*WHAT NEEDS TO BE DONE*.
Using the data below, gather each line that includes the word "anti".

== RECORDS TO PROCESS

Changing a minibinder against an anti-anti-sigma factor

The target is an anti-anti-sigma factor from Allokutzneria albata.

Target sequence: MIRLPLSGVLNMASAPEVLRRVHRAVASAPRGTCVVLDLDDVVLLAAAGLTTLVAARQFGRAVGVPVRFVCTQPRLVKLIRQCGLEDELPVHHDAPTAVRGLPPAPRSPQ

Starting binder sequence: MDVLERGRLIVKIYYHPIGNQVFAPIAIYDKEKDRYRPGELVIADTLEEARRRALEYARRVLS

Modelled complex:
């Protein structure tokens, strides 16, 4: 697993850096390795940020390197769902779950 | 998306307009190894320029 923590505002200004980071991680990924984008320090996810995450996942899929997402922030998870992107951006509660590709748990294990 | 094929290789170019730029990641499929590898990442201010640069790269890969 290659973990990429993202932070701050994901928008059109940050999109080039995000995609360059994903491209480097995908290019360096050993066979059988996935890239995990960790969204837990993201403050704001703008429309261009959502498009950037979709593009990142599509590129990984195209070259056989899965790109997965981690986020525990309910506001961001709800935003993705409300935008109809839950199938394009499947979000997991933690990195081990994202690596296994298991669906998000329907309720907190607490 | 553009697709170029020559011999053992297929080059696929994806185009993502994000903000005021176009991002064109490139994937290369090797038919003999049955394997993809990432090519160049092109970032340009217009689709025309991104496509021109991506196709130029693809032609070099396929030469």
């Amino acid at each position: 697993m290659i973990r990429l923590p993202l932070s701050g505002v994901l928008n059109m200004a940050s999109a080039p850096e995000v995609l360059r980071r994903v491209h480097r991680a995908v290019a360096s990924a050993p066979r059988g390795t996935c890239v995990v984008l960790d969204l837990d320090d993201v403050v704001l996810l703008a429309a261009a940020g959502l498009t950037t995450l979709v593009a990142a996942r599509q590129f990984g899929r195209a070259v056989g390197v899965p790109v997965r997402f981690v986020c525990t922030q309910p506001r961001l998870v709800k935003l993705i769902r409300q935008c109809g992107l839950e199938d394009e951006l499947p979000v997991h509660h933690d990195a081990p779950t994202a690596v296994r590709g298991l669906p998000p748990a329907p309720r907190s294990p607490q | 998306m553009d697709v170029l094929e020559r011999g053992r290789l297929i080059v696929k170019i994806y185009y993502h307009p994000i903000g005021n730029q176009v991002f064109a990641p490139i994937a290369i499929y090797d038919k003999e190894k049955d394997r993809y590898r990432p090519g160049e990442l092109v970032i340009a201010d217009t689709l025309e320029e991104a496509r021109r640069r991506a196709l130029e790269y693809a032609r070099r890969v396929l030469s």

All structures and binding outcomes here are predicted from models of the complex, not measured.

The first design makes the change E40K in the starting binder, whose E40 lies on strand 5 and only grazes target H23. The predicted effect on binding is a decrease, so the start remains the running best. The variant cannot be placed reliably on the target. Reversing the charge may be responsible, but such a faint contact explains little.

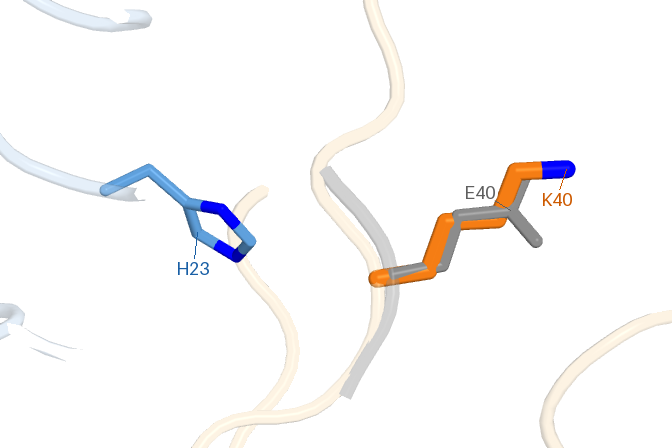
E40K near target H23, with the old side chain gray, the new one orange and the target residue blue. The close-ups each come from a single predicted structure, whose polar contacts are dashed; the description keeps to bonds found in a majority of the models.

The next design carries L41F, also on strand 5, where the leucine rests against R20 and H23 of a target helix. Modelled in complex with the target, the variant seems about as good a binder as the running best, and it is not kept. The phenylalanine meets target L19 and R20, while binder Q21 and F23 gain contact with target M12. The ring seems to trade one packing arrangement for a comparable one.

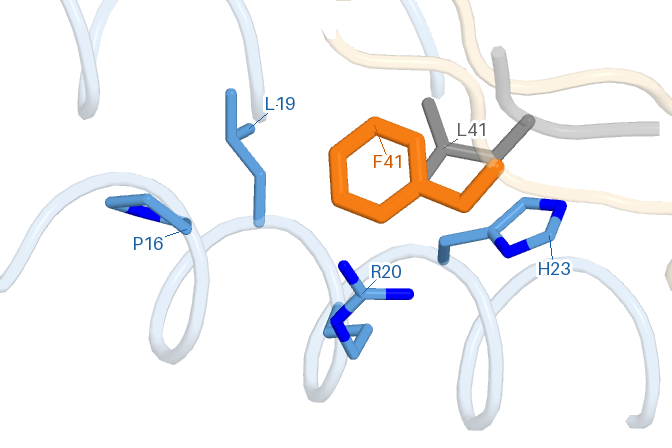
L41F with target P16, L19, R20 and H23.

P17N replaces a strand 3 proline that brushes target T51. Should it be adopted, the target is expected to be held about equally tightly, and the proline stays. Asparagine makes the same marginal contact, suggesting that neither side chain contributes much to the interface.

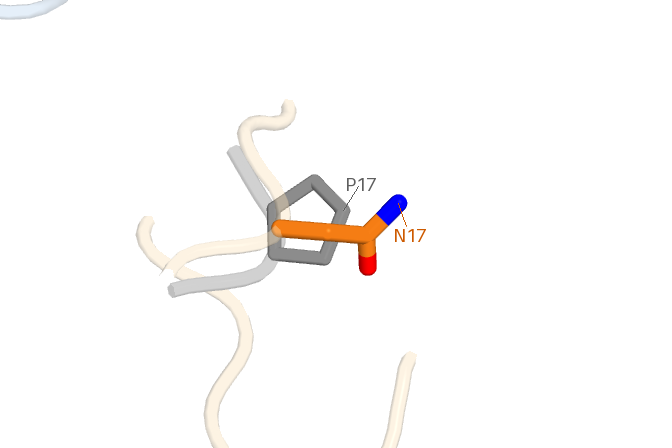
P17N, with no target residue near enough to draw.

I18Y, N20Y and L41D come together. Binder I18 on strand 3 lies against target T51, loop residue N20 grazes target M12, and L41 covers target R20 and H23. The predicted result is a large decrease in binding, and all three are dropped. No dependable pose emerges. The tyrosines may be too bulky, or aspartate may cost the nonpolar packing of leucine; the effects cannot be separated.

====

*TASK ANSWER*.
Changing a minibinder against an anti-anti-sigma factor
The target is an anti-anti-sigma factor from Allokutzneria albata.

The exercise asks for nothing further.